Pictured above: Biochemist Didac Carmona, a researcher in Austria, was the winner of FameLab International 2012. Photo rights FameLab International
For the first time, Malta will be joining FameLab, an international competition spanning over 20 countries in Europe, Asia and North Africa in the search for the next top science communicator. FameLab offers young researchers and early career scientists an opportunity to showcase their skills.
All science students, educators and researchers, especially those who are passionate about science and want to communicate their enthusiasm about the subject to the public, are being invited to register by emailing [email protected] FameLab strives to push forward charismatic individuals to inject enthusiasm into science-related subjects and communicate science to wider audiences.
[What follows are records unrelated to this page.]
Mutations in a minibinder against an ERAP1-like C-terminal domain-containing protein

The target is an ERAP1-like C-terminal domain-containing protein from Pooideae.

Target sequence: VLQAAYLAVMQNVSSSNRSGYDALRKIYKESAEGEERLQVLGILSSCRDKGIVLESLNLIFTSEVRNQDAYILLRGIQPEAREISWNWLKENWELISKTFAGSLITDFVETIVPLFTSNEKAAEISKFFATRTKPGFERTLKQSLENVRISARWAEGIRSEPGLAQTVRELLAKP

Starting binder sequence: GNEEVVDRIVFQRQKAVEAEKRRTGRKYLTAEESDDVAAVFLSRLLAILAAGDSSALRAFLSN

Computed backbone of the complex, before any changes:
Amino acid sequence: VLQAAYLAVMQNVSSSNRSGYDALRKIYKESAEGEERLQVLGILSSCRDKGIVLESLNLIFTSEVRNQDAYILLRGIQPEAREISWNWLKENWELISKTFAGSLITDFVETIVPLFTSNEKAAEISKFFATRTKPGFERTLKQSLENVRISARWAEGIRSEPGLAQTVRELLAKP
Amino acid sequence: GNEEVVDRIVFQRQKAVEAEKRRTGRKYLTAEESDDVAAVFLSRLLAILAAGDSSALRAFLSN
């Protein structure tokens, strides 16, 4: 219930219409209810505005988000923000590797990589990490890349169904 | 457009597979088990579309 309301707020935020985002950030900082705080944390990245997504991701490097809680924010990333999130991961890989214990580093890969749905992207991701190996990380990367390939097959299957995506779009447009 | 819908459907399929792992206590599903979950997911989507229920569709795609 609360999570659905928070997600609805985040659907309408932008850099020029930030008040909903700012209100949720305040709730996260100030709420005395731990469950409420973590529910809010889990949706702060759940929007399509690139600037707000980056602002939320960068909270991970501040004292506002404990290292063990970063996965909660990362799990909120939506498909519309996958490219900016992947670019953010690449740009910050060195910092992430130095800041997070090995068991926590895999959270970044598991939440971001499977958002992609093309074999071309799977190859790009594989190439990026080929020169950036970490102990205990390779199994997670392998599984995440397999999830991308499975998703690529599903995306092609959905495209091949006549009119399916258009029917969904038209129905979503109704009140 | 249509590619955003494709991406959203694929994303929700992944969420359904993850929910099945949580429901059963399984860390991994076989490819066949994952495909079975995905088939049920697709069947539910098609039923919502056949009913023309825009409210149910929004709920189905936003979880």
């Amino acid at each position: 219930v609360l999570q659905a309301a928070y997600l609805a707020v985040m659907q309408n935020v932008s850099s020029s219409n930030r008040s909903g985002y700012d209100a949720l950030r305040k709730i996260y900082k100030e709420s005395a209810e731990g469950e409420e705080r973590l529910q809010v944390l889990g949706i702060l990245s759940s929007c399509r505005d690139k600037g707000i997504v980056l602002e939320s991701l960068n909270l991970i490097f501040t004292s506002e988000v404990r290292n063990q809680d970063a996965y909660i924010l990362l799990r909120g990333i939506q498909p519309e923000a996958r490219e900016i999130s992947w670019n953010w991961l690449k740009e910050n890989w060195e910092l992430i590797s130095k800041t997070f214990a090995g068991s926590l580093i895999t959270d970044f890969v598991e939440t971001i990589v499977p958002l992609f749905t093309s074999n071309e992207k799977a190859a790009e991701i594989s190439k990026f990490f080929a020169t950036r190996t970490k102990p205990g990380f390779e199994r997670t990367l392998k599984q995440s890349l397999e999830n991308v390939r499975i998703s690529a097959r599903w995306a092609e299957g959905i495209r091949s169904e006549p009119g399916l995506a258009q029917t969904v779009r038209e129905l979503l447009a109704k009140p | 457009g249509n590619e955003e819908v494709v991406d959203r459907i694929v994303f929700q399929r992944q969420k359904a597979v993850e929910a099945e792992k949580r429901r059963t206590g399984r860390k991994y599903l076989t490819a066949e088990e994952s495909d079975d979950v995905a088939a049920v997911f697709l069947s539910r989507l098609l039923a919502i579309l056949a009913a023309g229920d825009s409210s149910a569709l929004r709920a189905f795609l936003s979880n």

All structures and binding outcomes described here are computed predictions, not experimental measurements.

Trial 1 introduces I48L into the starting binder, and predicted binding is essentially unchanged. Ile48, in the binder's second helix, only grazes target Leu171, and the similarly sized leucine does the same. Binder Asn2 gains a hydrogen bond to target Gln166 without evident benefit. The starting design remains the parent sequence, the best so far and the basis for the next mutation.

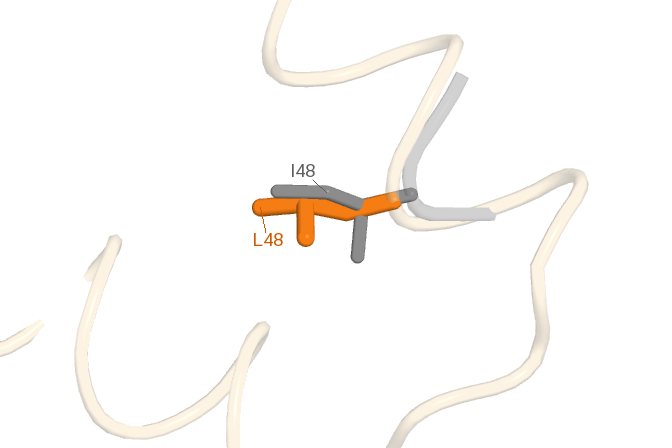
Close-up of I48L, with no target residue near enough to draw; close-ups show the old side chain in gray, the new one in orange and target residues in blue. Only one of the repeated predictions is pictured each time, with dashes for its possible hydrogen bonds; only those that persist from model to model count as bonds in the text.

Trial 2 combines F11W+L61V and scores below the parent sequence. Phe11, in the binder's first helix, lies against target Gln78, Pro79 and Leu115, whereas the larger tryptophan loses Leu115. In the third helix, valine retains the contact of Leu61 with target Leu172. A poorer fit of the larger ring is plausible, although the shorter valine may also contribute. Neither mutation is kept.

FameLab aims to discover and launch enthusiastic, promising scientists and engineers who can inspire people to see the scientific world from a new, fresh and friendly perspective. The competition is the brainchild of The Times Cheltenham Science Festival. Last year’s overall winner can be viewed at: http://www.youtube.com/user/famelab
Contestants should prepare two talks of three minutes each about their favourite scientific concepts and present these talks in an entertaining way. Science-related subjects can refer to engineering, medicine, dentistry, health science, computer science, and other similar scientific fields. One can also send an email to the organisers to make sure that s/he is on the right track.
FameLab Malta is looking forward to hearing about the most fascinating scientific facts to the downright weird ones. Anything from computers generating classical music which can rival even Mozart, to how polymers can be used to ‘style’ magnetic particles making them more attractive to cells.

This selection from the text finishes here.